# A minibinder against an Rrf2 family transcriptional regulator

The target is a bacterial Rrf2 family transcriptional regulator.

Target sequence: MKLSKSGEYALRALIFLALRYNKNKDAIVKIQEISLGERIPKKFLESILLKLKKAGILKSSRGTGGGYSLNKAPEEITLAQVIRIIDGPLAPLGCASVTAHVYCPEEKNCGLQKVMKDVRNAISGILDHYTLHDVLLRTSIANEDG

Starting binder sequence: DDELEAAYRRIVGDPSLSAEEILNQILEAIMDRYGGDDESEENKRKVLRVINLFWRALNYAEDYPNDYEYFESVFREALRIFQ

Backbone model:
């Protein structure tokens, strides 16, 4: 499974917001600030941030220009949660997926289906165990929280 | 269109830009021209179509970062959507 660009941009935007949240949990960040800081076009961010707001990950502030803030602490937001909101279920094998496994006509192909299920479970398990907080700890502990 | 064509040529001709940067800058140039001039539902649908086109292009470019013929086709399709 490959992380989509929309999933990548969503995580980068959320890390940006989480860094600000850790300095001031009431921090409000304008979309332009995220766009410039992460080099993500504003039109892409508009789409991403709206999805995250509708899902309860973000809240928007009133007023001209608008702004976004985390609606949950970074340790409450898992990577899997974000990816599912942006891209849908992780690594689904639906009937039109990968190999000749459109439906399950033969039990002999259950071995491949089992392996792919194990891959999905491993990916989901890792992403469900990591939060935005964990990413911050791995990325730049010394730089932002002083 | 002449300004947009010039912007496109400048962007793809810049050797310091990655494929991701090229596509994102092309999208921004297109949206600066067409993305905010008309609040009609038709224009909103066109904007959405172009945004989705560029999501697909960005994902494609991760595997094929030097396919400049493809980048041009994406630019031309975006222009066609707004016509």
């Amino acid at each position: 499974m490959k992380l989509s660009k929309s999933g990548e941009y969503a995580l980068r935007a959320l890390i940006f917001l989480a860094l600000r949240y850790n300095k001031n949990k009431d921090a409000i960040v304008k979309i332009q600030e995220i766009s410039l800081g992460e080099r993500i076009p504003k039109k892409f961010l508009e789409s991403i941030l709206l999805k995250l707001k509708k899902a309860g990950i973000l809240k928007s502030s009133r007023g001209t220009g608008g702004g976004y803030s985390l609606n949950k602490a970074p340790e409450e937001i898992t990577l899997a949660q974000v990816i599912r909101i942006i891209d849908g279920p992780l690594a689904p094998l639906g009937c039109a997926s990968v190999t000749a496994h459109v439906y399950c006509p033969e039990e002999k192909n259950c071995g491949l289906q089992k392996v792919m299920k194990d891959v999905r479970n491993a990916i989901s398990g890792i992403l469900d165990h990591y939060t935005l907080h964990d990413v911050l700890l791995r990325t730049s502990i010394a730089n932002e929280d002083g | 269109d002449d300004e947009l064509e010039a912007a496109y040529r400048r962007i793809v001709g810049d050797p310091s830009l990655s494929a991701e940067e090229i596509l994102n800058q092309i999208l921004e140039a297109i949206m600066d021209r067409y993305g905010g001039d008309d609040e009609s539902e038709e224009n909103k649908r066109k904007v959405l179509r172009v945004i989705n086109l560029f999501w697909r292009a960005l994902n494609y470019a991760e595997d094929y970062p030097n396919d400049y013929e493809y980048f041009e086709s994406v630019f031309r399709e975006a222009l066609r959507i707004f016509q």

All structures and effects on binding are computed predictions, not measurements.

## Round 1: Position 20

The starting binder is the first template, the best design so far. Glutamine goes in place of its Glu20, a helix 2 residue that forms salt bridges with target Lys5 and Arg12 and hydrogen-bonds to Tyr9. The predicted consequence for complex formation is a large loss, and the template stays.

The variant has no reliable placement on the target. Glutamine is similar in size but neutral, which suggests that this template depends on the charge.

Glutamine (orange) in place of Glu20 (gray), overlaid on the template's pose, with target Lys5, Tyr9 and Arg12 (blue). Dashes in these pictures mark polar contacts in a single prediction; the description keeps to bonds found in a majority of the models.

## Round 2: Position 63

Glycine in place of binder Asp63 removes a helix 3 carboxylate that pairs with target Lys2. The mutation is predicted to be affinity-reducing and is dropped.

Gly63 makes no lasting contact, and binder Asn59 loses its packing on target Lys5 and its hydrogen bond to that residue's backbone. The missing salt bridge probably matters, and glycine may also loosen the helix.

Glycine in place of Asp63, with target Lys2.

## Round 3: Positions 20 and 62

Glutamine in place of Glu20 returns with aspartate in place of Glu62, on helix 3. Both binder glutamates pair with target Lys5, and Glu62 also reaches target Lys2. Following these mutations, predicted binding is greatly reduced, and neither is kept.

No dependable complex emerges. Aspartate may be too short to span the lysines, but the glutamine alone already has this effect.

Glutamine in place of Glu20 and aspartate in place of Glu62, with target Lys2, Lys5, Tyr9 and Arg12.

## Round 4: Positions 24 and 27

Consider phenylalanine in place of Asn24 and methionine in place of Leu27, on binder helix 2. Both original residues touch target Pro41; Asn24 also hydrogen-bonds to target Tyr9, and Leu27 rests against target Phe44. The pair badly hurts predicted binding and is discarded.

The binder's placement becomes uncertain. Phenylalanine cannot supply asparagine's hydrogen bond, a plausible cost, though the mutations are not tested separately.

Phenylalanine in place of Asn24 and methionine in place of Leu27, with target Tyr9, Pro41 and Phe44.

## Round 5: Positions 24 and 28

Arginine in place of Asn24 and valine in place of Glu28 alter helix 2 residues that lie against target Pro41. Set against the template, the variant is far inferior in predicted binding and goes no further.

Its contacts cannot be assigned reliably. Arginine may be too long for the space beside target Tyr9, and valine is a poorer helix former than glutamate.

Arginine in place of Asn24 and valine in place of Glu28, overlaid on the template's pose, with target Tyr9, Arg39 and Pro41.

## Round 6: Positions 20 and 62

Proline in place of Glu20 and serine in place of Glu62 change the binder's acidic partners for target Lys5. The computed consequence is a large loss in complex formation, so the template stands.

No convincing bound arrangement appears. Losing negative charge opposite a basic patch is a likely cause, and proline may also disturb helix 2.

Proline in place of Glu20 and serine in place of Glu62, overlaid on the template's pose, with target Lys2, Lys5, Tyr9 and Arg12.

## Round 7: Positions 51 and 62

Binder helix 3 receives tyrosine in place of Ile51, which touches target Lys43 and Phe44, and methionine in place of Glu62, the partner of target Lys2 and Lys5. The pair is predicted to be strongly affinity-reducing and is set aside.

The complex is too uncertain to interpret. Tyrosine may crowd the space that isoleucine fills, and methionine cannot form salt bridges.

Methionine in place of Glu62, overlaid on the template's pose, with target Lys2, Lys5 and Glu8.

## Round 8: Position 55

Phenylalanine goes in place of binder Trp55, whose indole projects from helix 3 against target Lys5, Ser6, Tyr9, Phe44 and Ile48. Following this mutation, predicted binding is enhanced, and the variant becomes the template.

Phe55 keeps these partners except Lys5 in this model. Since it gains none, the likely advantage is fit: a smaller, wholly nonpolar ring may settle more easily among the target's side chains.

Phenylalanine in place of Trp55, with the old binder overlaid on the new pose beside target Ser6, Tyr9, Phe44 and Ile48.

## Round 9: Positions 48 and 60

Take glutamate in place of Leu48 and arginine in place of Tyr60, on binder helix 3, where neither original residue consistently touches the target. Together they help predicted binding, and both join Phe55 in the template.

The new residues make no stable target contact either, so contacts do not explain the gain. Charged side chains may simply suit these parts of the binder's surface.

-.-.-

# Work request:
Using the listing above, copy exactly the line that contains "Its contacts cannot", the line that contains "Arg39 and Pro41.", and each line that falls between them.

# Solved exercise:
Its contacts cannot be assigned reliably. Arginine may be too long for the space beside target Tyr9, and valine is a poorer helix former than glutamate.

Arginine in place of Asn24 and valine in place of Glu28, overlaid on the template's pose, with target Tyr9, Arg39 and Pro41.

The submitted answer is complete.